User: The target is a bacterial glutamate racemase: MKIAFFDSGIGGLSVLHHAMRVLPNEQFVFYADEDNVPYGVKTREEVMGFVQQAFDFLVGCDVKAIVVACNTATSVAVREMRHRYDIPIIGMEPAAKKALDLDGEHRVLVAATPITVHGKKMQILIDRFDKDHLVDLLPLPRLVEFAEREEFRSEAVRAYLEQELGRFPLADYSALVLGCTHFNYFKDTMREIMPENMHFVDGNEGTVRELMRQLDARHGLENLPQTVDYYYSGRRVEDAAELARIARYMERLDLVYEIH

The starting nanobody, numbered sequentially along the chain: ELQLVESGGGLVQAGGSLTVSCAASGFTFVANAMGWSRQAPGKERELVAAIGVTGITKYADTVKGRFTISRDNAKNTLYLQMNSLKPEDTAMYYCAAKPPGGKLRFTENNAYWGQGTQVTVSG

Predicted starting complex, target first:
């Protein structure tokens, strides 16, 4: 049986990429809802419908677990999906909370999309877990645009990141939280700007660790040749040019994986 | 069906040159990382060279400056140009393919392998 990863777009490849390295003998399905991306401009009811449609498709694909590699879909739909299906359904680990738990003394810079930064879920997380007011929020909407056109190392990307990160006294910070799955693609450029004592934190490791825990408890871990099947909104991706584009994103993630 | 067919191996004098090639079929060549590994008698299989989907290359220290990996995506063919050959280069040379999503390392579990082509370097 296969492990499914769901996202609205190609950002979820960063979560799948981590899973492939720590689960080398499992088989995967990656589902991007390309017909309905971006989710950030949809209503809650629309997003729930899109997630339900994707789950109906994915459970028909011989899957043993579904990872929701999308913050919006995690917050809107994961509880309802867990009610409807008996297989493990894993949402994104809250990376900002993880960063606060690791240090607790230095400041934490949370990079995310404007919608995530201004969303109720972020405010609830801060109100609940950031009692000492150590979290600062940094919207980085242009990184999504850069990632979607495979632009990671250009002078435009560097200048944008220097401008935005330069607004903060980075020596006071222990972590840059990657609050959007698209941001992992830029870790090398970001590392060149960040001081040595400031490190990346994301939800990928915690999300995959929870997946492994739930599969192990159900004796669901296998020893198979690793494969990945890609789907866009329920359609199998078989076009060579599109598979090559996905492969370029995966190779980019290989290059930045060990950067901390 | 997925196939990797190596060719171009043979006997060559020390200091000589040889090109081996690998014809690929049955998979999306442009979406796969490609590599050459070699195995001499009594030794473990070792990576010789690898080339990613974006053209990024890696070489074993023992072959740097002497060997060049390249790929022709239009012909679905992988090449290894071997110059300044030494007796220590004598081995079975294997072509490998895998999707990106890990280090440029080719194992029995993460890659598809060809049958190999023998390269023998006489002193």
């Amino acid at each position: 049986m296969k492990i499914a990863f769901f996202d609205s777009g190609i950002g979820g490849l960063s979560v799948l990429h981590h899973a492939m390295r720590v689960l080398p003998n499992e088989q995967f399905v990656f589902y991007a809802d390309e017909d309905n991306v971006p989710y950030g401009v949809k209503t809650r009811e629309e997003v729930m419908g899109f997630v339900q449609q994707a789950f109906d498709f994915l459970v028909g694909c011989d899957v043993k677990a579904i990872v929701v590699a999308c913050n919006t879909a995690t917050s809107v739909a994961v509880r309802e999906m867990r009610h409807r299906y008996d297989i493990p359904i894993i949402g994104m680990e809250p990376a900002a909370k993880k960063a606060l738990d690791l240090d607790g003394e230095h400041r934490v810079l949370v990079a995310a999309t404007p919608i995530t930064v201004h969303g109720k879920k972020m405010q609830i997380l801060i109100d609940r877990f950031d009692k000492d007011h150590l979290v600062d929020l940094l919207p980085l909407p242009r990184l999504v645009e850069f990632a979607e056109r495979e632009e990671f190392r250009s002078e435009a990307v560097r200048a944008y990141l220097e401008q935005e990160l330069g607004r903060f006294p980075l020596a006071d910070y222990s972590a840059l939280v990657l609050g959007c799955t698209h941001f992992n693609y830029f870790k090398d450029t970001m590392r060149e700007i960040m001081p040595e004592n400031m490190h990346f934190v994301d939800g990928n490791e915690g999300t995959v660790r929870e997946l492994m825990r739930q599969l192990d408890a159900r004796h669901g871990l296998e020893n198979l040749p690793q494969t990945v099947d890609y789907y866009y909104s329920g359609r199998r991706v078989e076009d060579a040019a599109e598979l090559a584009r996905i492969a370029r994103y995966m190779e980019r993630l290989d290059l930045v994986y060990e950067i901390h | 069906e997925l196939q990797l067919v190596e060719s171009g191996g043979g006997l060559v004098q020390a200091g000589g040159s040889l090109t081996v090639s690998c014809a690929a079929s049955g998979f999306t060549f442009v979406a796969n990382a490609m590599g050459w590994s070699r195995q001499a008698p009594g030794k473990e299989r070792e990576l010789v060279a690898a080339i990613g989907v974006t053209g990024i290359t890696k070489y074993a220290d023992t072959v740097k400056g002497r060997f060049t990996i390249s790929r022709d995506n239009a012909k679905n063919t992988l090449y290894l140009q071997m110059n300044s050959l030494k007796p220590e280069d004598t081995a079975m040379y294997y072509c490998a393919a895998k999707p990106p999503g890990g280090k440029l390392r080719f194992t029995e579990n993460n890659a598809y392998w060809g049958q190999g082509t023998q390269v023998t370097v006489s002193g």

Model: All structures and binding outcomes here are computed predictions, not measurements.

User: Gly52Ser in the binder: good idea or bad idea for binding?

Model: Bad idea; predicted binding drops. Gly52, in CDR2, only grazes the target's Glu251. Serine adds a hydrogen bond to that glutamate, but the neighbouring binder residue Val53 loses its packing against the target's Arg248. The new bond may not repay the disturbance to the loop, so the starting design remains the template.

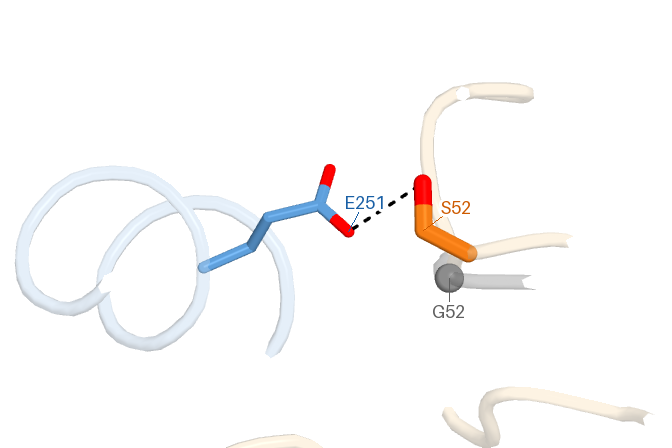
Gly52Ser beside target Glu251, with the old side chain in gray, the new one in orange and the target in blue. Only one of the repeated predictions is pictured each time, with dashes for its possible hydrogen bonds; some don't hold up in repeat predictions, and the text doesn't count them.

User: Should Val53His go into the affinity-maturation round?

****************************************

### What is being asked:
Every line of the data above should be returned exactly, with the pictures removed.

### Answer area:
User: The target is a bacterial glutamate racemase: MKIAFFDSGIGGLSVLHHAMRVLPNEQFVFYADEDNVPYGVKTREEVMGFVQQAFDFLVGCDVKAIVVACNTATSVAVREMRHRYDIPIIGMEPAAKKALDLDGEHRVLVAATPITVHGKKMQILIDRFDKDHLVDLLPLPRLVEFAEREEFRSEAVRAYLEQELGRFPLADYSALVLGCTHFNYFKDTMREIMPENMHFVDGNEGTVRELMRQLDARHGLENLPQTVDYYYSGRRVEDAAELARIARYMERLDLVYEIH

The starting nanobody, numbered sequentially along the chain: ELQLVESGGGLVQAGGSLTVSCAASGFTFVANAMGWSRQAPGKERELVAAIGVTGITKYADTVKGRFTISRDNAKNTLYLQMNSLKPEDTAMYYCAAKPPGGKLRFTENNAYWGQGTQVTVSG

Predicted starting complex, target first:
């Protein structure tokens, strides 16, 4: 049986990429809802419908677990999906909370999309877990645009990141939280700007660790040749040019994986 | 069906040159990382060279400056140009393919392998 990863777009490849390295003998399905991306401009009811449609498709694909590699879909739909299906359904680990738990003394810079930064879920997380007011929020909407056109190392990307990160006294910070799955693609450029004592934190490791825990408890871990099947909104991706584009994103993630 | 067919191996004098090639079929060549590994008698299989989907290359220290990996995506063919050959280069040379999503390392579990082509370097 296969492990499914769901996202609205190609950002979820960063979560799948981590899973492939720590689960080398499992088989995967990656589902991007390309017909309905971006989710950030949809209503809650629309997003729930899109997630339900994707789950109906994915459970028909011989899957043993579904990872929701999308913050919006995690917050809107994961509880309802867990009610409807008996297989493990894993949402994104809250990376900002993880960063606060690791240090607790230095400041934490949370990079995310404007919608995530201004969303109720972020405010609830801060109100609940950031009692000492150590979290600062940094919207980085242009990184999504850069990632979607495979632009990671250009002078435009560097200048944008220097401008935005330069607004903060980075020596006071222990972590840059990657609050959007698209941001992992830029870790090398970001590392060149960040001081040595400031490190990346994301939800990928915690999300995959929870997946492994739930599969192990159900004796669901296998020893198979690793494969990945890609789907866009329920359609199998078989076009060579599109598979090559996905492969370029995966190779980019290989290059930045060990950067901390 | 997925196939990797190596060719171009043979006997060559020390200091000589040889090109081996690998014809690929049955998979999306442009979406796969490609590599050459070699195995001499009594030794473990070792990576010789690898080339990613974006053209990024890696070489074993023992072959740097002497060997060049390249790929022709239009012909679905992988090449290894071997110059300044030494007796220590004598081995079975294997072509490998895998999707990106890990280090440029080719194992029995993460890659598809060809049958190999023998390269023998006489002193």
């Amino acid at each position: 049986m296969k492990i499914a990863f769901f996202d609205s777009g190609i950002g979820g490849l960063s979560v799948l990429h981590h899973a492939m390295r720590v689960l080398p003998n499992e088989q995967f399905v990656f589902y991007a809802d390309e017909d309905n991306v971006p989710y950030g401009v949809k209503t809650r009811e629309e997003v729930m419908g899109f997630v339900q449609q994707a789950f109906d498709f994915l459970v028909g694909c011989d899957v043993k677990a579904i990872v929701v590699a999308c913050n919006t879909a995690t917050s809107v739909a994961v509880r309802e999906m867990r009610h409807r299906y008996d297989i493990p359904i894993i949402g994104m680990e809250p990376a900002a909370k993880k960063a606060l738990d690791l240090d607790g003394e230095h400041r934490v810079l949370v990079a995310a999309t404007p919608i995530t930064v201004h969303g109720k879920k972020m405010q609830i997380l801060i109100d609940r877990f950031d009692k000492d007011h150590l979290v600062d929020l940094l919207p980085l909407p242009r990184l999504v645009e850069f990632a979607e056109r495979e632009e990671f190392r250009s002078e435009a990307v560097r200048a944008y990141l220097e401008q935005e990160l330069g607004r903060f006294p980075l020596a006071d910070y222990s972590a840059l939280v990657l609050g959007c799955t698209h941001f992992n693609y830029f870790k090398d450029t970001m590392r060149e700007i960040m001081p040595e004592n400031m490190h990346f934190v994301d939800g990928n490791e915690g999300t995959v660790r929870e997946l492994m825990r739930q599969l192990d408890a159900r004796h669901g871990l296998e020893n198979l040749p690793q494969t990945v099947d890609y789907y866009y909104s329920g359609r199998r991706v078989e076009d060579a040019a599109e598979l090559a584009r996905i492969a370029r994103y995966m190779e980019r993630l290989d290059l930045v994986y060990e950067i901390h | 069906e997925l196939q990797l067919v190596e060719s171009g191996g043979g006997l060559v004098q020390a200091g000589g040159s040889l090109t081996v090639s690998c014809a690929a079929s049955g998979f999306t060549f442009v979406a796969n990382a490609m590599g050459w590994s070699r195995q001499a008698p009594g030794k473990e299989r070792e990576l010789v060279a690898a080339i990613g989907v974006t053209g990024i290359t890696k070489y074993a220290d023992t072959v740097k400056g002497r060997f060049t990996i390249s790929r022709d995506n239009a012909k679905n063919t992988l090449y290894l140009q071997m110059n300044s050959l030494k007796p220590e280069d004598t081995a079975m040379y294997y072509c490998a393919a895998k999707p990106p999503g890990g280090k440029l390392r080719f194992t029995e579990n993460n890659a598809y392998w060809g049958q190999g082509t023998q390269v023998t370097v006489s002193g």

Model: All structures and binding outcomes here are computed predictions, not measurements.

User: Gly52Ser in the binder: good idea or bad idea for binding?

Model: Bad idea; predicted binding drops. Gly52, in CDR2, only grazes the target's Glu251. Serine adds a hydrogen bond to that glutamate, but the neighbouring binder residue Val53 loses its packing against the target's Arg248. The new bond may not repay the disturbance to the loop, so the starting design remains the template.

Gly52Ser beside target Glu251, with the old side chain in gray, the new one in orange and the target in blue. Only one of the repeated predictions is pictured each time, with dashes for its possible hydrogen bonds; some don't hold up in repeat predictions, and the text doesn't count them.

User: Should Val53His go into the affinity-maturation round?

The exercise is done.